(RAW DATA begins)

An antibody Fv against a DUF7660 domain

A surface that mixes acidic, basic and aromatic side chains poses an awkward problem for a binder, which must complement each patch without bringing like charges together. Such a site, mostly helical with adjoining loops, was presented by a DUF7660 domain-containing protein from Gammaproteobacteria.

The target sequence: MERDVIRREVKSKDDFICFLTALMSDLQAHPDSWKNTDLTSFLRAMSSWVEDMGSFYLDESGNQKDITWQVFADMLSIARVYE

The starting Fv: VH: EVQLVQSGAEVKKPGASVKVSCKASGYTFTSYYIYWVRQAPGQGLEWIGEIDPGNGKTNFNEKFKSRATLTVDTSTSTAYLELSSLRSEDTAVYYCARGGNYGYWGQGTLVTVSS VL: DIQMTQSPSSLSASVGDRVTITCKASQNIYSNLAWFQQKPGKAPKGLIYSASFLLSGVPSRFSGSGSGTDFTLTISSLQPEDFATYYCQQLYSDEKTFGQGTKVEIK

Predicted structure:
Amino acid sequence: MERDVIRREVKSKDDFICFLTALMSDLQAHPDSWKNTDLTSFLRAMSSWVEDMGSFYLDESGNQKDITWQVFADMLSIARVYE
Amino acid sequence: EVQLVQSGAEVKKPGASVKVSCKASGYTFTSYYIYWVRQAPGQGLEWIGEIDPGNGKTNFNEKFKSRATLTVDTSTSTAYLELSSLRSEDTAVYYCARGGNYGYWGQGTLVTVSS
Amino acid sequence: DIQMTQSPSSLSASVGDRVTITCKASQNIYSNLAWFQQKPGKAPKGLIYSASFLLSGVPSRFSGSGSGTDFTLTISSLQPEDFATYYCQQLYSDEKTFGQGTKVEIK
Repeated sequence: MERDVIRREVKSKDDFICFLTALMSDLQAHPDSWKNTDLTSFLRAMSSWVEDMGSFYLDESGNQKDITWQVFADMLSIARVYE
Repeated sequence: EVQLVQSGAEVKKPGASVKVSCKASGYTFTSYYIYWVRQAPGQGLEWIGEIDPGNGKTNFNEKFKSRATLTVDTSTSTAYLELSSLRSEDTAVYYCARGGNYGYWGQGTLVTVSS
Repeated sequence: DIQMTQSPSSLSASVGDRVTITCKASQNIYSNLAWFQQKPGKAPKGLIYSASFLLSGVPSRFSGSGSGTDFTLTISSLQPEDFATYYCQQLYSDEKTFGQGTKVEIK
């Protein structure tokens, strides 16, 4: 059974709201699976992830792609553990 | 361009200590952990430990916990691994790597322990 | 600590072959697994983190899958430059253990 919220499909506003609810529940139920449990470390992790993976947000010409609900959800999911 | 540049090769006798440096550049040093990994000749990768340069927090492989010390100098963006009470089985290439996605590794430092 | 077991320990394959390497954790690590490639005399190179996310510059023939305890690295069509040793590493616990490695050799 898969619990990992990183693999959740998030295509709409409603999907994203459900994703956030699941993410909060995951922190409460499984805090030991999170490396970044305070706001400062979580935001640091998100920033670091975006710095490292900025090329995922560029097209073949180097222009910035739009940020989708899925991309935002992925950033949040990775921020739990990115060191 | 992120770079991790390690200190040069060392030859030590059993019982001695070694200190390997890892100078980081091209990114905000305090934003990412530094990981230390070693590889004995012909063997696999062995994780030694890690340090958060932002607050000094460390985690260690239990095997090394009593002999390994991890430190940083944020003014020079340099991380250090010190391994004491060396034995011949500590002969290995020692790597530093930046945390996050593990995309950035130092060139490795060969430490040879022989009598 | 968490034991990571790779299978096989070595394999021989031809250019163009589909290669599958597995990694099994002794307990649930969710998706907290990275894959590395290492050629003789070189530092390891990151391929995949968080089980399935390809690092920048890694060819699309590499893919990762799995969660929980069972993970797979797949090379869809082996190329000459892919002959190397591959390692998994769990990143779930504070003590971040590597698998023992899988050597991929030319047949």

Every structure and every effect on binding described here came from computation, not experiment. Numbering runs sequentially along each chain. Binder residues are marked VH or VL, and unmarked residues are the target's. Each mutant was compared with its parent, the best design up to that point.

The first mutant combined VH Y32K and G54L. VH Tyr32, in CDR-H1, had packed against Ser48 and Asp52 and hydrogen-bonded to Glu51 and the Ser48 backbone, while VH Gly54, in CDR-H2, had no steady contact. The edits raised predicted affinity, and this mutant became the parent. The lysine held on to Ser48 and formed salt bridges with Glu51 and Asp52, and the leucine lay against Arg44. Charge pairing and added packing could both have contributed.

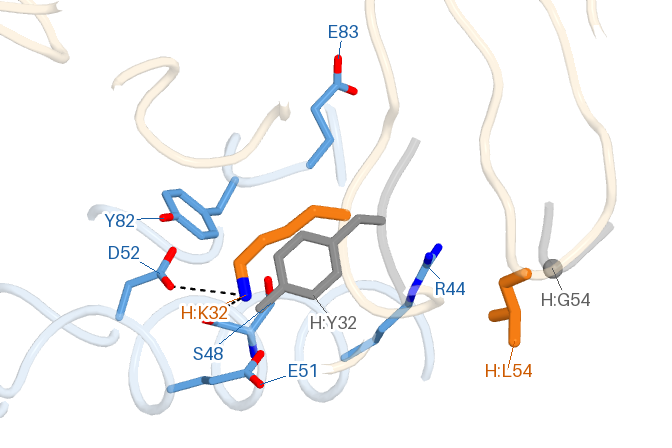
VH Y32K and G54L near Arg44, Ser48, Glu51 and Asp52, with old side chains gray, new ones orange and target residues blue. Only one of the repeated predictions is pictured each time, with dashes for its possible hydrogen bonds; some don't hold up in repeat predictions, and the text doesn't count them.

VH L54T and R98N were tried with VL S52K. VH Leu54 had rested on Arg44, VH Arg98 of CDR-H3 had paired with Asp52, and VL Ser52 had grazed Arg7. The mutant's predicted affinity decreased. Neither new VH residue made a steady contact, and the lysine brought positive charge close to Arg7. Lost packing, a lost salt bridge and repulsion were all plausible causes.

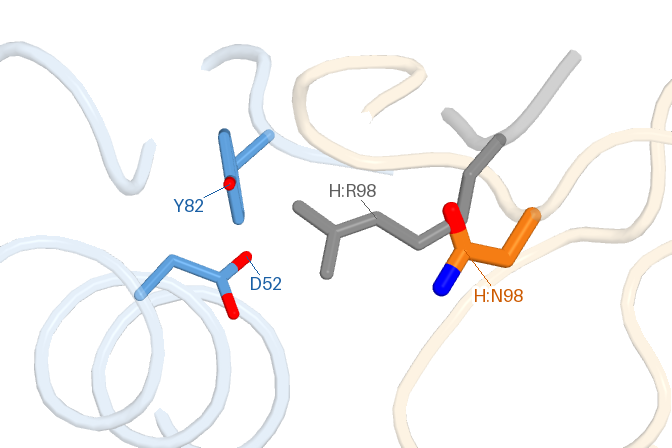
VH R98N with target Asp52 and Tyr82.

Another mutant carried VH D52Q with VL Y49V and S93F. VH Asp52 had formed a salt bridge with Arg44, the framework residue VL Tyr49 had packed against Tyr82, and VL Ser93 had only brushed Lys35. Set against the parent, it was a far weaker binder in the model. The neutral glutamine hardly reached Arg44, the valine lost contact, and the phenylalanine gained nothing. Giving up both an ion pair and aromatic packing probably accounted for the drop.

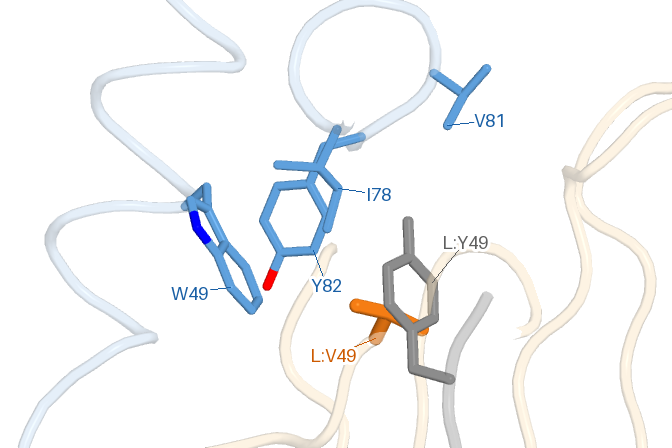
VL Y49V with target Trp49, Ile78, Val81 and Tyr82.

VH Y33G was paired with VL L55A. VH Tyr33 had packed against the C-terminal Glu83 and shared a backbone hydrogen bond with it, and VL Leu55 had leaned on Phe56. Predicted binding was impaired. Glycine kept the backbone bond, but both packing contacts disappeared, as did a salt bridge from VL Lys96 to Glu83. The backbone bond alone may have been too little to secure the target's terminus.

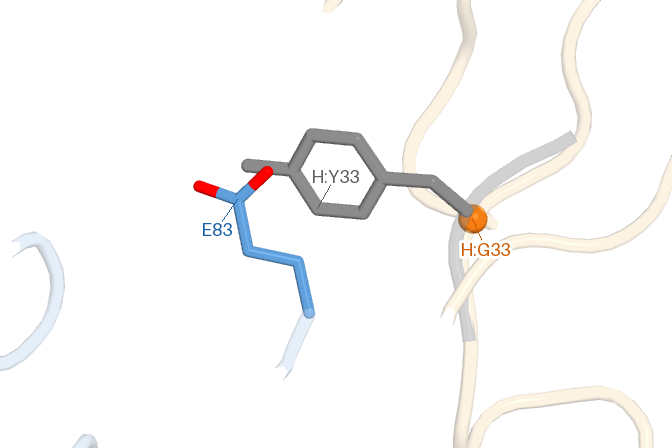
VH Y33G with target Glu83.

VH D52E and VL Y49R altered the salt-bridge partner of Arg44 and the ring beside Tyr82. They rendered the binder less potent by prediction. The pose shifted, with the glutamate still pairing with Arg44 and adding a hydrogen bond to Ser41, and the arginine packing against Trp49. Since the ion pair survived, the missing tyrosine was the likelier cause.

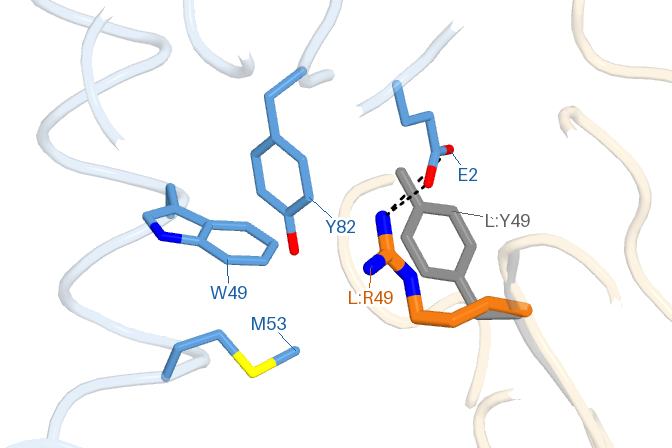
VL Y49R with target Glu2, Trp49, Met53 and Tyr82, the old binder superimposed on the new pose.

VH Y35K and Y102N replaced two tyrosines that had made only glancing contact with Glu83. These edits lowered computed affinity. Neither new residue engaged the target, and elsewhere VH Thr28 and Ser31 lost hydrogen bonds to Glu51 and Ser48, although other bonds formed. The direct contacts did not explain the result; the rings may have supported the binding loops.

(RAW DATA ends)

TASK TO COMPLETE |
Your answer must be an exact copy of the entries above, with no pictures in it.

ANSWER TO THIS PROBLEM |
An antibody Fv against a DUF7660 domain

A surface that mixes acidic, basic and aromatic side chains poses an awkward problem for a binder, which must complement each patch without bringing like charges together. Such a site, mostly helical with adjoining loops, was presented by a DUF7660 domain-containing protein from Gammaproteobacteria.

The target sequence: MERDVIRREVKSKDDFICFLTALMSDLQAHPDSWKNTDLTSFLRAMSSWVEDMGSFYLDESGNQKDITWQVFADMLSIARVYE

The starting Fv: VH: EVQLVQSGAEVKKPGASVKVSCKASGYTFTSYYIYWVRQAPGQGLEWIGEIDPGNGKTNFNEKFKSRATLTVDTSTSTAYLELSSLRSEDTAVYYCARGGNYGYWGQGTLVTVSS VL: DIQMTQSPSSLSASVGDRVTITCKASQNIYSNLAWFQQKPGKAPKGLIYSASFLLSGVPSRFSGSGSGTDFTLTISSLQPEDFATYYCQQLYSDEKTFGQGTKVEIK

Predicted structure:
Amino acid sequence: MERDVIRREVKSKDDFICFLTALMSDLQAHPDSWKNTDLTSFLRAMSSWVEDMGSFYLDESGNQKDITWQVFADMLSIARVYE
Amino acid sequence: EVQLVQSGAEVKKPGASVKVSCKASGYTFTSYYIYWVRQAPGQGLEWIGEIDPGNGKTNFNEKFKSRATLTVDTSTSTAYLELSSLRSEDTAVYYCARGGNYGYWGQGTLVTVSS
Amino acid sequence: DIQMTQSPSSLSASVGDRVTITCKASQNIYSNLAWFQQKPGKAPKGLIYSASFLLSGVPSRFSGSGSGTDFTLTISSLQPEDFATYYCQQLYSDEKTFGQGTKVEIK
Repeated sequence: MERDVIRREVKSKDDFICFLTALMSDLQAHPDSWKNTDLTSFLRAMSSWVEDMGSFYLDESGNQKDITWQVFADMLSIARVYE
Repeated sequence: EVQLVQSGAEVKKPGASVKVSCKASGYTFTSYYIYWVRQAPGQGLEWIGEIDPGNGKTNFNEKFKSRATLTVDTSTSTAYLELSSLRSEDTAVYYCARGGNYGYWGQGTLVTVSS
Repeated sequence: DIQMTQSPSSLSASVGDRVTITCKASQNIYSNLAWFQQKPGKAPKGLIYSASFLLSGVPSRFSGSGSGTDFTLTISSLQPEDFATYYCQQLYSDEKTFGQGTKVEIK
């Protein structure tokens, strides 16, 4: 059974709201699976992830792609553990 | 361009200590952990430990916990691994790597322990 | 600590072959697994983190899958430059253990 919220499909506003609810529940139920449990470390992790993976947000010409609900959800999911 | 540049090769006798440096550049040093990994000749990768340069927090492989010390100098963006009470089985290439996605590794430092 | 077991320990394959390497954790690590490639005399190179996310510059023939305890690295069509040793590493616990490695050799 898969619990990992990183693999959740998030295509709409409603999907994203459900994703956030699941993410909060995951922190409460499984805090030991999170490396970044305070706001400062979580935001640091998100920033670091975006710095490292900025090329995922560029097209073949180097222009910035739009940020989708899925991309935002992925950033949040990775921020739990990115060191 | 992120770079991790390690200190040069060392030859030590059993019982001695070694200190390997890892100078980081091209990114905000305090934003990412530094990981230390070693590889004995012909063997696999062995994780030694890690340090958060932002607050000094460390985690260690239990095997090394009593002999390994991890430190940083944020003014020079340099991380250090010190391994004491060396034995011949500590002969290995020692790597530093930046945390996050593990995309950035130092060139490795060969430490040879022989009598 | 968490034991990571790779299978096989070595394999021989031809250019163009589909290669599958597995990694099994002794307990649930969710998706907290990275894959590395290492050629003789070189530092390891990151391929995949968080089980399935390809690092920048890694060819699309590499893919990762799995969660929980069972993970797979797949090379869809082996190329000459892919002959190397591959390692998994769990990143779930504070003590971040590597698998023992899988050597991929030319047949």

Every structure and every effect on binding described here came from computation, not experiment. Numbering runs sequentially along each chain. Binder residues are marked VH or VL, and unmarked residues are the target's. Each mutant was compared with its parent, the best design up to that point.

The first mutant combined VH Y32K and G54L. VH Tyr32, in CDR-H1, had packed against Ser48 and Asp52 and hydrogen-bonded to Glu51 and the Ser48 backbone, while VH Gly54, in CDR-H2, had no steady contact. The edits raised predicted affinity, and this mutant became the parent. The lysine held on to Ser48 and formed salt bridges with Glu51 and Asp52, and the leucine lay against Arg44. Charge pairing and added packing could both have contributed.

VH Y32K and G54L near Arg44, Ser48, Glu51 and Asp52, with old side chains gray, new ones orange and target residues blue. Only one of the repeated predictions is pictured each time, with dashes for its possible hydrogen bonds; some don't hold up in repeat predictions, and the text doesn't count them.

VH L54T and R98N were tried with VL S52K. VH Leu54 had rested on Arg44, VH Arg98 of CDR-H3 had paired with Asp52, and VL Ser52 had grazed Arg7. The mutant's predicted affinity decreased. Neither new VH residue made a steady contact, and the lysine brought positive charge close to Arg7. Lost packing, a lost salt bridge and repulsion were all plausible causes.

VH R98N with target Asp52 and Tyr82.

Another mutant carried VH D52Q with VL Y49V and S93F. VH Asp52 had formed a salt bridge with Arg44, the framework residue VL Tyr49 had packed against Tyr82, and VL Ser93 had only brushed Lys35. Set against the parent, it was a far weaker binder in the model. The neutral glutamine hardly reached Arg44, the valine lost contact, and the phenylalanine gained nothing. Giving up both an ion pair and aromatic packing probably accounted for the drop.

VL Y49V with target Trp49, Ile78, Val81 and Tyr82.

VH Y33G was paired with VL L55A. VH Tyr33 had packed against the C-terminal Glu83 and shared a backbone hydrogen bond with it, and VL Leu55 had leaned on Phe56. Predicted binding was impaired. Glycine kept the backbone bond, but both packing contacts disappeared, as did a salt bridge from VL Lys96 to Glu83. The backbone bond alone may have been too little to secure the target's terminus.

VH Y33G with target Glu83.

VH D52E and VL Y49R altered the salt-bridge partner of Arg44 and the ring beside Tyr82. They rendered the binder less potent by prediction. The pose shifted, with the glutamate still pairing with Arg44 and adding a hydrogen bond to Ser41, and the arginine packing against Trp49. Since the ion pair survived, the missing tyrosine was the likelier cause.

VL Y49R with target Glu2, Trp49, Met53 and Tyr82, the old binder superimposed on the new pose.

VH Y35K and Y102N replaced two tyrosines that had made only glancing contact with Glu83. These edits lowered computed affinity. Neither new residue engaged the target, and elsewhere VH Thr28 and Ser31 lost hydrogen bonds to Glu51 and Ser48, although other bonds formed. The direct contacts did not explain the result; the rings may have supported the binding loops.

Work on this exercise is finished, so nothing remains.